**Task statement**
Set out exactly, line by line, the stretch of data below that begins at the line containing "Binder Ala7, in" and ends at the line containing "## Mutant 3: Tyr47Arg/Asp57Glu", with both ends kept.

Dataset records
········
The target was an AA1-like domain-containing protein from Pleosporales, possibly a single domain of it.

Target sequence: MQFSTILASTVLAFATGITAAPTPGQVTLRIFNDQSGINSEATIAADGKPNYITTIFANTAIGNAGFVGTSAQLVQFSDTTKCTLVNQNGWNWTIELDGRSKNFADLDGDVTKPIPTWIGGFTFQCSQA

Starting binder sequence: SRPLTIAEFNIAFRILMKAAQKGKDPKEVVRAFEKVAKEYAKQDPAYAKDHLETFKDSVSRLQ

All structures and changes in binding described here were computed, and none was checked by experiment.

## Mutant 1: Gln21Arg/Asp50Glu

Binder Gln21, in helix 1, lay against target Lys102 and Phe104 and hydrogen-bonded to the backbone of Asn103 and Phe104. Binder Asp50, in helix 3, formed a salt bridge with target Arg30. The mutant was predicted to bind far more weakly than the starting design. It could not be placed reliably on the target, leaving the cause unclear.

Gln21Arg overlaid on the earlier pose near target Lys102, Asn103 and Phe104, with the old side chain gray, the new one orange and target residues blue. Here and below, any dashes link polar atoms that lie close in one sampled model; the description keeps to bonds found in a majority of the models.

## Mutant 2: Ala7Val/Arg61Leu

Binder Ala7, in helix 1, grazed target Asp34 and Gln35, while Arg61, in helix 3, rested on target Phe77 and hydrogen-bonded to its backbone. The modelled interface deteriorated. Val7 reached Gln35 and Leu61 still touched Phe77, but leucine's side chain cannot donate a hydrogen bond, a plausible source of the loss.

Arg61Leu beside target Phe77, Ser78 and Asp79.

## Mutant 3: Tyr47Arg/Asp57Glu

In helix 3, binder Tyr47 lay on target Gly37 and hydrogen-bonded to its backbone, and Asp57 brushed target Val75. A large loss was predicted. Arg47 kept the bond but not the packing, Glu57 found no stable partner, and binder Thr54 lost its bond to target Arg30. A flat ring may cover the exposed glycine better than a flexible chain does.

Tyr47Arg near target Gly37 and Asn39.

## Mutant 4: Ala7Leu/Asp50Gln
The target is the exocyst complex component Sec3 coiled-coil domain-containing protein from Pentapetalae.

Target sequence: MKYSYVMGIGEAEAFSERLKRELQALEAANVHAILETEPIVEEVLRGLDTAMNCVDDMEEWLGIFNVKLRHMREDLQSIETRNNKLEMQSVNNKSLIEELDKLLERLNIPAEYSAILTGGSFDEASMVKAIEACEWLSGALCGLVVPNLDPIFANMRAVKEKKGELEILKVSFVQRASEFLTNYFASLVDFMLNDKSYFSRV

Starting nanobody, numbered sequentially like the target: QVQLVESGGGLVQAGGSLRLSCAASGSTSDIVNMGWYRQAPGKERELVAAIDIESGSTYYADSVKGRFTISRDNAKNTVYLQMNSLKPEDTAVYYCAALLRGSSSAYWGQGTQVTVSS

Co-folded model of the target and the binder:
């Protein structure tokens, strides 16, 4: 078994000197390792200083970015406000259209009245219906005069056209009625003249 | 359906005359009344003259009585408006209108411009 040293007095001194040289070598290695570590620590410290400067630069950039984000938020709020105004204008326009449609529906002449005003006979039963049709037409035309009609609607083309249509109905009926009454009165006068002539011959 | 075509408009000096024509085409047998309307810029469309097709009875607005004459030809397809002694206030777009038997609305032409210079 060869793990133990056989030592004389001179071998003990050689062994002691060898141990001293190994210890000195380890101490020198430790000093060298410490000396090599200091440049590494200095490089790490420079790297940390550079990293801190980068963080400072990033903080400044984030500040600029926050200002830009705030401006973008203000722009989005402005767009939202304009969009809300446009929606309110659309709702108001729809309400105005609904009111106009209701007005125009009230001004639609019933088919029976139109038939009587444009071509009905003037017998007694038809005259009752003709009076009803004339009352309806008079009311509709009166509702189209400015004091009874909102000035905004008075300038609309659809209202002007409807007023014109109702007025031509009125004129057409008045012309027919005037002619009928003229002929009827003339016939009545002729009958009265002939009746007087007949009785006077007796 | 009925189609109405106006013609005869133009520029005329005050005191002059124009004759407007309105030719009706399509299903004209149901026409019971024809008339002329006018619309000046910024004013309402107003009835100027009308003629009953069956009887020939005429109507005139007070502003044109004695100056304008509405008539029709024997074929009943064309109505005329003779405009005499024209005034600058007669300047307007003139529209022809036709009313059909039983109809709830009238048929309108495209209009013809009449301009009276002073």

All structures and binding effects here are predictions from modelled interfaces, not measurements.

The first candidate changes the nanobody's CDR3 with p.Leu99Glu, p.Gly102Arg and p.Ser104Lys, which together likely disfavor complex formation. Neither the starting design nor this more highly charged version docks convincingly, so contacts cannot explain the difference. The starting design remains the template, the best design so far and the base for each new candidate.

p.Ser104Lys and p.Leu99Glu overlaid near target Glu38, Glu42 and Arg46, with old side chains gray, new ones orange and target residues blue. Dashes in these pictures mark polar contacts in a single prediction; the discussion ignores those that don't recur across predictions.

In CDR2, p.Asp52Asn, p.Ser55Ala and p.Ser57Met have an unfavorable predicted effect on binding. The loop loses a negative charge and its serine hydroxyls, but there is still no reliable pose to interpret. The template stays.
········
**Reply to the task**
Binder Ala7, in helix 1, grazed target Asp34 and Gln35, while Arg61, in helix 3, rested on target Phe77 and hydrogen-bonded to its backbone. The modelled interface deteriorated. Val7 reached Gln35 and Leu61 still touched Phe77, but leucine's side chain cannot donate a hydrogen bond, a plausible source of the loss.

Arg61Leu beside target Phe77, Ser78 and Asp79.

## Mutant 3: Tyr47Arg/Asp57Glu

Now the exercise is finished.